Records excerpted from a collection
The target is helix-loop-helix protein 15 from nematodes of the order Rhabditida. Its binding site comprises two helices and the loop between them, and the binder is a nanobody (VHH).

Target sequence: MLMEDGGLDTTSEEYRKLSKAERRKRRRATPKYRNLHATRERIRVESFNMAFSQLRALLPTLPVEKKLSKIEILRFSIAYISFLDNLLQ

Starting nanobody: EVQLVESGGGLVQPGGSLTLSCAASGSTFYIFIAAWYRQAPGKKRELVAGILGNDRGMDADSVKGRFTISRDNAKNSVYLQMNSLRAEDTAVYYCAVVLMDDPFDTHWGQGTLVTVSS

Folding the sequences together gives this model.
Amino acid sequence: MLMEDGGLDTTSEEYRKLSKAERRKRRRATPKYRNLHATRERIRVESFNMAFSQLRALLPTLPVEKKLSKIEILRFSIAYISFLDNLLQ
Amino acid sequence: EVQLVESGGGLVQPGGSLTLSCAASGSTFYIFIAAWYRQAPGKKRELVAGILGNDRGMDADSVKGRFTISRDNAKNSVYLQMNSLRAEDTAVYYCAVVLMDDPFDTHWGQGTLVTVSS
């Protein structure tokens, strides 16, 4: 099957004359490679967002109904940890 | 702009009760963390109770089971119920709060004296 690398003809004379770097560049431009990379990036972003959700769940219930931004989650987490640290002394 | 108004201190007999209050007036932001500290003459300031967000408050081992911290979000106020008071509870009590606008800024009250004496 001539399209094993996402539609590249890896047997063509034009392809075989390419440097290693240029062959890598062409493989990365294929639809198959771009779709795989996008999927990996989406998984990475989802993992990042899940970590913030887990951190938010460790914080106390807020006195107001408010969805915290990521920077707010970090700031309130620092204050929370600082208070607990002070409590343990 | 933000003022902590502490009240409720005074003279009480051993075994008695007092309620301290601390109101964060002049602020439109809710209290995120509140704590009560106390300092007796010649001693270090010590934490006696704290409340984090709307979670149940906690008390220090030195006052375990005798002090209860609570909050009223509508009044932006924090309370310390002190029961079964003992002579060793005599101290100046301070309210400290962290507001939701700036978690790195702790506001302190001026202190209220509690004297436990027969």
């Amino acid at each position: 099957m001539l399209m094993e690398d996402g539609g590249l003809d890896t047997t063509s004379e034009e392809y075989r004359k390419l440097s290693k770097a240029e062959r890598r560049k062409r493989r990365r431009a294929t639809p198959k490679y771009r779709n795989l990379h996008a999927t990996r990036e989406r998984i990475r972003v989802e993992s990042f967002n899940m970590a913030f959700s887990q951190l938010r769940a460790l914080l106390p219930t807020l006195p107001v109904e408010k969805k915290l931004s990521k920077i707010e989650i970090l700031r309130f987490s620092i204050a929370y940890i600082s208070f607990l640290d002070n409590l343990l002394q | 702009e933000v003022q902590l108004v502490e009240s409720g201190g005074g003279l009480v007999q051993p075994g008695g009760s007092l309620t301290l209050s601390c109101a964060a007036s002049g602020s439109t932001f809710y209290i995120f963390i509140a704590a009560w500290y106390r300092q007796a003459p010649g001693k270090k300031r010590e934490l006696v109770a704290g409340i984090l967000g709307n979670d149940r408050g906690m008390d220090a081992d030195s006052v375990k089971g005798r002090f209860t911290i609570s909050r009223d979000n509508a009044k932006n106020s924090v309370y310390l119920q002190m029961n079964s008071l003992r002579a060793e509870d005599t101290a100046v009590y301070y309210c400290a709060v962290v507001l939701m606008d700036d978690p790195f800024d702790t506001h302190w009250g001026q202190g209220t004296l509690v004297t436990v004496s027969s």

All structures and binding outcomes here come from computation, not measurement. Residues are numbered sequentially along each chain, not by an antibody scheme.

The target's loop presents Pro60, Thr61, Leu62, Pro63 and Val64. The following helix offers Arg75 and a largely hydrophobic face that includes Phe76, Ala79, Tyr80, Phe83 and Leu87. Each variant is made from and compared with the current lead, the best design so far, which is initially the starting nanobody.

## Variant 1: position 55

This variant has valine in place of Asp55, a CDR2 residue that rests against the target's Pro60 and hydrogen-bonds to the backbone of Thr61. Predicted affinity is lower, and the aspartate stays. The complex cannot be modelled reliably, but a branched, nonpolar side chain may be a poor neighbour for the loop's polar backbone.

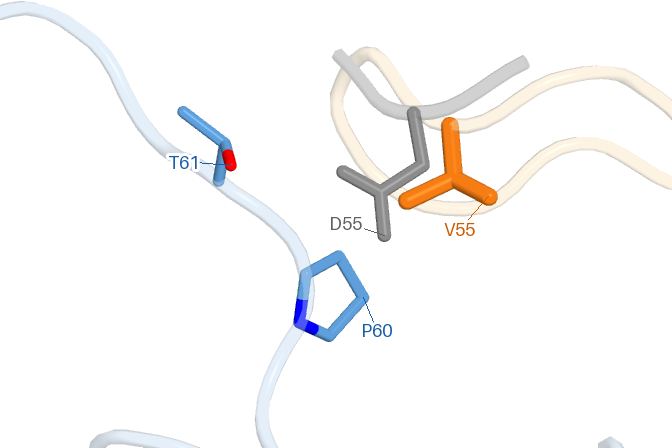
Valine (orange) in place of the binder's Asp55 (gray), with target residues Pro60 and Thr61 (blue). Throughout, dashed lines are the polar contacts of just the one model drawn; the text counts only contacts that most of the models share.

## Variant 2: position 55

...

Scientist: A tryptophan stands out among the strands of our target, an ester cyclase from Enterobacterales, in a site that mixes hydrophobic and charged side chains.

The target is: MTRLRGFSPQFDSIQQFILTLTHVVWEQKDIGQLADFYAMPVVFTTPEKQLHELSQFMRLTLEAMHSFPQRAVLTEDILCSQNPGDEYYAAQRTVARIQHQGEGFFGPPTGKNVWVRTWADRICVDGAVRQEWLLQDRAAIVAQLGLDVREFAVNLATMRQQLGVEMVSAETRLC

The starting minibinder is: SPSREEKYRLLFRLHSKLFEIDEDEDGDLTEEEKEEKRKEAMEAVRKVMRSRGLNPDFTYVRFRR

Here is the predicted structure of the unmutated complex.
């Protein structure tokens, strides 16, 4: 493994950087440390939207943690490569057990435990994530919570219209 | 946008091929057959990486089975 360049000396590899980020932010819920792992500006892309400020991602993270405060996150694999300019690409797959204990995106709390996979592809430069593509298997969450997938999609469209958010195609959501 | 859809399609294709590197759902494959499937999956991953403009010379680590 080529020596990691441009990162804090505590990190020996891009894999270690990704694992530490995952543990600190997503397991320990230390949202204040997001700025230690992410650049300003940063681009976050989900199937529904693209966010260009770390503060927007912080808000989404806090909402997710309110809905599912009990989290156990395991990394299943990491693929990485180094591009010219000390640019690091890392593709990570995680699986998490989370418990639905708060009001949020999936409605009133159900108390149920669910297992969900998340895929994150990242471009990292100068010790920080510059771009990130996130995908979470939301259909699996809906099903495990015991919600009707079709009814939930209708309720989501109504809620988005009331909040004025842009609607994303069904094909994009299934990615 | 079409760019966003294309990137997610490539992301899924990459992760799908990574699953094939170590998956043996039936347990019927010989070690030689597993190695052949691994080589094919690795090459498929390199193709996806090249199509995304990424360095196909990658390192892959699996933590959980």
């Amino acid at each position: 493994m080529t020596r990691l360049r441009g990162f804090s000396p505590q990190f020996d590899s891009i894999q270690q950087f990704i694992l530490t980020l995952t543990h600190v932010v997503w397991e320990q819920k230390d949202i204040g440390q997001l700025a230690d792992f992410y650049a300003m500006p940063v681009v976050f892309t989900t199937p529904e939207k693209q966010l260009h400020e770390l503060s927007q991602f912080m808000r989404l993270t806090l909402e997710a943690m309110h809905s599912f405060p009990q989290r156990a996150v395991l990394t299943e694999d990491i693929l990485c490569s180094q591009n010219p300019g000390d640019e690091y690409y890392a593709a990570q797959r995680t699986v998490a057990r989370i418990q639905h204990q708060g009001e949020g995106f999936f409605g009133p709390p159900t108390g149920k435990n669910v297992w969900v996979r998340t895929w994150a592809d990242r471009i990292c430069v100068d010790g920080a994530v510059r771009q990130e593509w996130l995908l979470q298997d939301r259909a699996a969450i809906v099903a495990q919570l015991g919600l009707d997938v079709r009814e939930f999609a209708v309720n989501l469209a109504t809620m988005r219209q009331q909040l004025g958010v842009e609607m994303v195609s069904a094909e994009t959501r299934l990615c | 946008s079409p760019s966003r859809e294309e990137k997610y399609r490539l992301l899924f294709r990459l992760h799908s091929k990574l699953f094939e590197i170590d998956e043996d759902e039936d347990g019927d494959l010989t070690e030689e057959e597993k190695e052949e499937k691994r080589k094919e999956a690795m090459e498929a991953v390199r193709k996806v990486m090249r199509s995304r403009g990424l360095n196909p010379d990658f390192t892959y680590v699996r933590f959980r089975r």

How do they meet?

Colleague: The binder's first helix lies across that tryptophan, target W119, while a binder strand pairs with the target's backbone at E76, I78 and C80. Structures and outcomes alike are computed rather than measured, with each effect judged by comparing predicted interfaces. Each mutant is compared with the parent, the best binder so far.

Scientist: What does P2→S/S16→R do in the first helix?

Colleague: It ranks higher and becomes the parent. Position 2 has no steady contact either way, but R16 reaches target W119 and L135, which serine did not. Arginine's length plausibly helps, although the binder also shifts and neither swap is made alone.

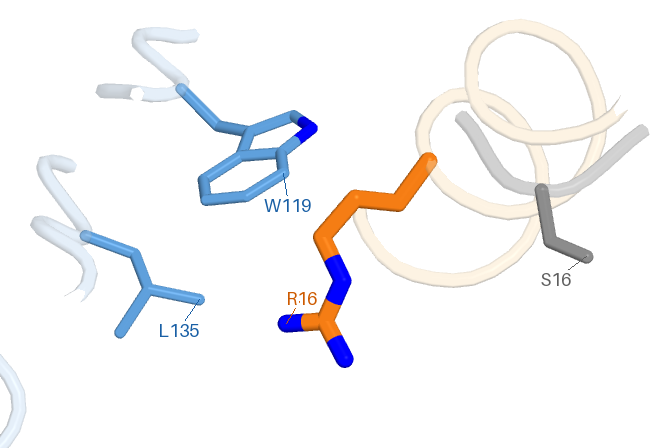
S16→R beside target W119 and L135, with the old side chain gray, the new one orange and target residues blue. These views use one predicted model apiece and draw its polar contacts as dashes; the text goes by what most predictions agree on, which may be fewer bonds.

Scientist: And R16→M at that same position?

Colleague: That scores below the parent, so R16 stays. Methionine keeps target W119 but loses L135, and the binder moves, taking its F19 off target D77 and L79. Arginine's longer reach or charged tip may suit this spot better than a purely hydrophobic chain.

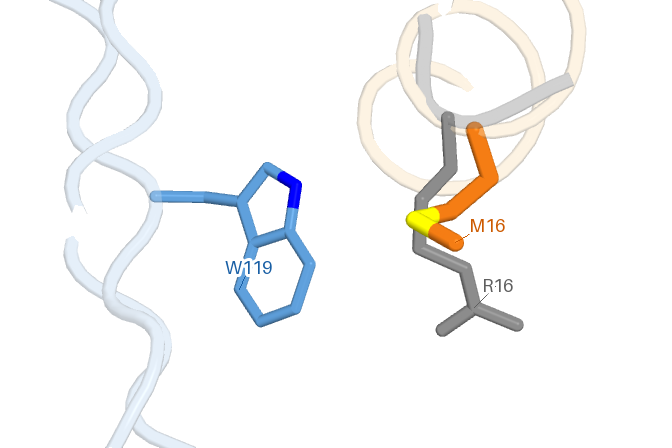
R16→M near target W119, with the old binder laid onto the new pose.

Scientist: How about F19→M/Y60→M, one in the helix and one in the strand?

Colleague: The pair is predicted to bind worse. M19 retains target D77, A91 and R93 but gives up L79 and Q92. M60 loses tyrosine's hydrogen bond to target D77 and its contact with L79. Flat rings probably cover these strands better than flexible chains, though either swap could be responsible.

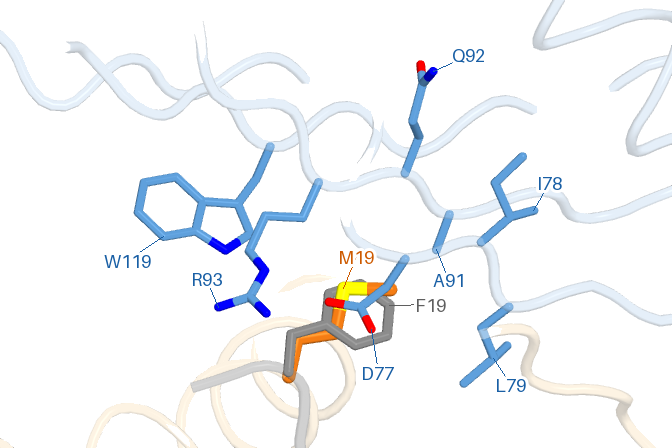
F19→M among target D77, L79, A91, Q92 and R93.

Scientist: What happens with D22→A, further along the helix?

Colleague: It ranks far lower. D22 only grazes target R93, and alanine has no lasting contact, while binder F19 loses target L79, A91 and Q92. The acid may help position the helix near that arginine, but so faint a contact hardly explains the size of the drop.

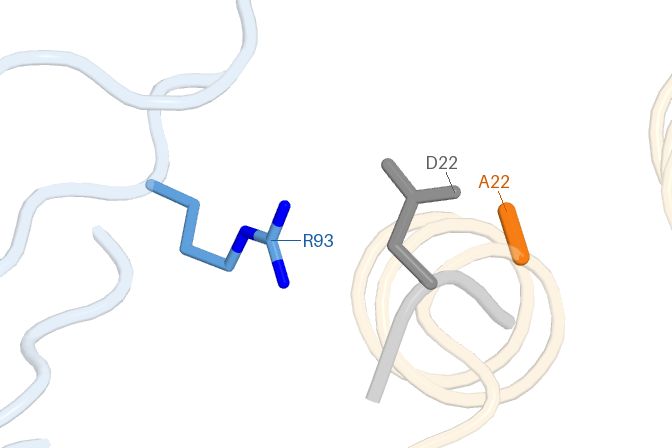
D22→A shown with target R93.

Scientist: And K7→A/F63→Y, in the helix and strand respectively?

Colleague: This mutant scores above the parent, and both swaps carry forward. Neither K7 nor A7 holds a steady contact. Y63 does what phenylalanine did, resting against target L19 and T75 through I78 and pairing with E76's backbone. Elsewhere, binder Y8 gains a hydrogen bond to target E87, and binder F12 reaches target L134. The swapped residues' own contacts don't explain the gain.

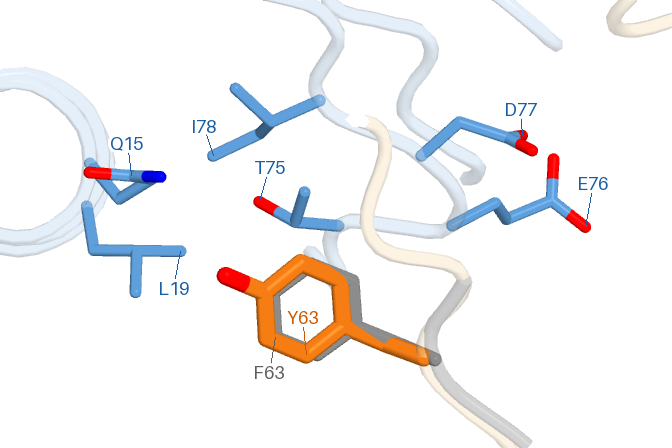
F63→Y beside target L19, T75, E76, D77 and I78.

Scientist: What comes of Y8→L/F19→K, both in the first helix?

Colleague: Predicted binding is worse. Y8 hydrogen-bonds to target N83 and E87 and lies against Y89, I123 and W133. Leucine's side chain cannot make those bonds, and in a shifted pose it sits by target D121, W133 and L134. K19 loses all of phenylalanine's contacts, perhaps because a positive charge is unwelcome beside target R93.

* * *

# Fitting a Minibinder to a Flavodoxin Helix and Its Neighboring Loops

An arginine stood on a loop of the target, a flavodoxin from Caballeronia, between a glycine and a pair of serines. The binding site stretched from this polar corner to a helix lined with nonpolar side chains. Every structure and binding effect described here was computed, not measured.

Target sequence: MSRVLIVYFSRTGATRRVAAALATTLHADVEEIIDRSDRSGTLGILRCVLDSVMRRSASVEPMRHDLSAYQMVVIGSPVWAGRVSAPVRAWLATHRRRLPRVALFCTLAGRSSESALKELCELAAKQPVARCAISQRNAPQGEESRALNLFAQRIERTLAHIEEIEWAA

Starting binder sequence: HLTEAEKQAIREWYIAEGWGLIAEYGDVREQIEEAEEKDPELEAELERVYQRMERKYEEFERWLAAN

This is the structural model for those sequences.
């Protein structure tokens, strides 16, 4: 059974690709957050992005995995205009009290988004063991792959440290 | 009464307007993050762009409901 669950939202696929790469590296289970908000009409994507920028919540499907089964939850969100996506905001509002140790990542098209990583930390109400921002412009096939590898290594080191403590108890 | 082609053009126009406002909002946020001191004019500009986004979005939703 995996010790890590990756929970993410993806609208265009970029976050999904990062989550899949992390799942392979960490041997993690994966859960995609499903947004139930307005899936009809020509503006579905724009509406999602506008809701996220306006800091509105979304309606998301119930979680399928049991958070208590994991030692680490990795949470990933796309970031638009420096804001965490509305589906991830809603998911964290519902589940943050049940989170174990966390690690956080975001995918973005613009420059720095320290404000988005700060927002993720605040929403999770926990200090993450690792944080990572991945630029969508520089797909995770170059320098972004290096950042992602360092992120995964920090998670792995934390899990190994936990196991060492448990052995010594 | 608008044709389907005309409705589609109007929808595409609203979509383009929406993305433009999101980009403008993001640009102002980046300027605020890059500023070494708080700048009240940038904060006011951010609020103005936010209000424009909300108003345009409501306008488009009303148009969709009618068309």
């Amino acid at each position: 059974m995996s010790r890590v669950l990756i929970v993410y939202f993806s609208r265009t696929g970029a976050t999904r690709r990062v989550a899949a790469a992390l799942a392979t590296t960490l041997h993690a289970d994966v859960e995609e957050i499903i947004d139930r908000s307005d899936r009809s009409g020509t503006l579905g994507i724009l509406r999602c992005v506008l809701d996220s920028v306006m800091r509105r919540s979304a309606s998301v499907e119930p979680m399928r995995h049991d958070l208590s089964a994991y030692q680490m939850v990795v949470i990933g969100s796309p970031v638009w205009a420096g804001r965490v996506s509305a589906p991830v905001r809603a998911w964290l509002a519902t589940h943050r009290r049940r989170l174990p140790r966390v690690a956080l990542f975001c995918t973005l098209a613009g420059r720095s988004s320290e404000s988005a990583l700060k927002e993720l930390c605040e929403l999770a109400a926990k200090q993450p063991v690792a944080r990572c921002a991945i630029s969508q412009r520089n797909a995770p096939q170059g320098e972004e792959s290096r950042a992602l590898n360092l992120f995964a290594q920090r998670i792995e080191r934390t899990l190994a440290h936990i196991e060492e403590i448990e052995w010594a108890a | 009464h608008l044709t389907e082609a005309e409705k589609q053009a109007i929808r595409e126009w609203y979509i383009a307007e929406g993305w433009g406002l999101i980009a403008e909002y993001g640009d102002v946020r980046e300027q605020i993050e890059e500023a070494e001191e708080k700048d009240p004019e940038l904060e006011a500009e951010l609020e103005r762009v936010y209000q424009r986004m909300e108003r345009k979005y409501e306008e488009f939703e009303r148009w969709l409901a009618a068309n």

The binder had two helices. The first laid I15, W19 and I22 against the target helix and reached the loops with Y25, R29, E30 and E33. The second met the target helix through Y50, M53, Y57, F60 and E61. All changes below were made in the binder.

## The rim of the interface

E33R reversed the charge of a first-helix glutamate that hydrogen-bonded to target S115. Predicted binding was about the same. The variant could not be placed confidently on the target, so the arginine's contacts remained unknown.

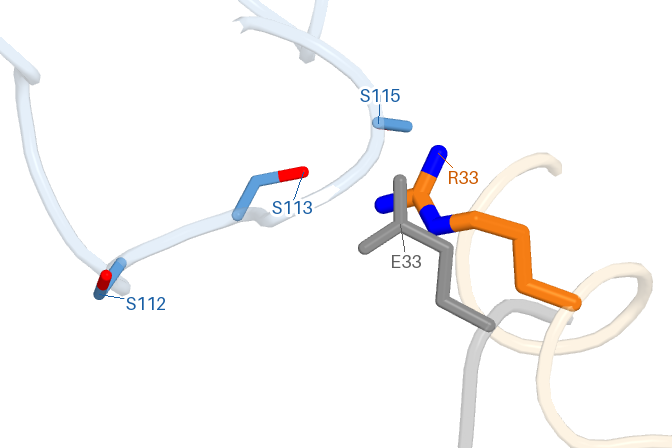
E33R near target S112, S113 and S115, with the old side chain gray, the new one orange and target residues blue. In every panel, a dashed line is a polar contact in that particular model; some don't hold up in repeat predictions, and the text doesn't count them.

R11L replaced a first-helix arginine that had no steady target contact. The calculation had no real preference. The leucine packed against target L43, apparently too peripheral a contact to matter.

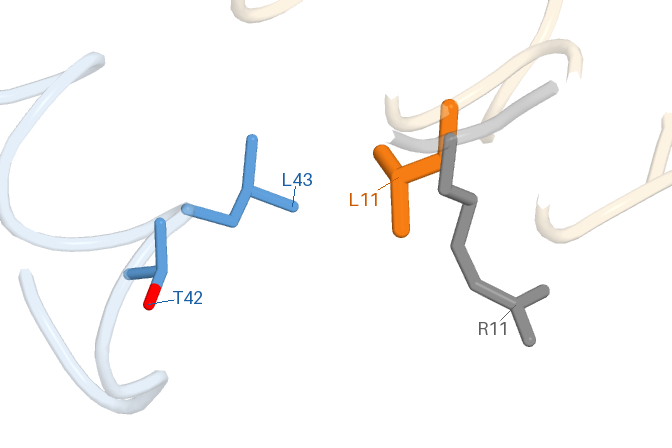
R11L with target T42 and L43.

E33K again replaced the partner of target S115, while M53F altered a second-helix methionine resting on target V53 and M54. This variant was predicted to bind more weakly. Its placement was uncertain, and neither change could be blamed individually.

DIRECTIONS FOR THIS TASK: Your answer should be the exact lines above from the one with "How do they meet?" through the one with "Colleague: It ranks higher", both included, and nothing besides.

ANSWER FOR THIS EXERCISE:
How do they meet?

Colleague: The binder's first helix lies across that tryptophan, target W119, while a binder strand pairs with the target's backbone at E76, I78 and C80. Structures and outcomes alike are computed rather than measured, with each effect judged by comparing predicted interfaces. Each mutant is compared with the parent, the best binder so far.

Scientist: What does P2→S/S16→R do in the first helix?

Colleague: It ranks higher and becomes the parent. Position 2 has no steady contact either way, but R16 reaches target W119 and L135, which serine did not. Arginine's length plausibly helps, although the binder also shifts and neither swap is made alone.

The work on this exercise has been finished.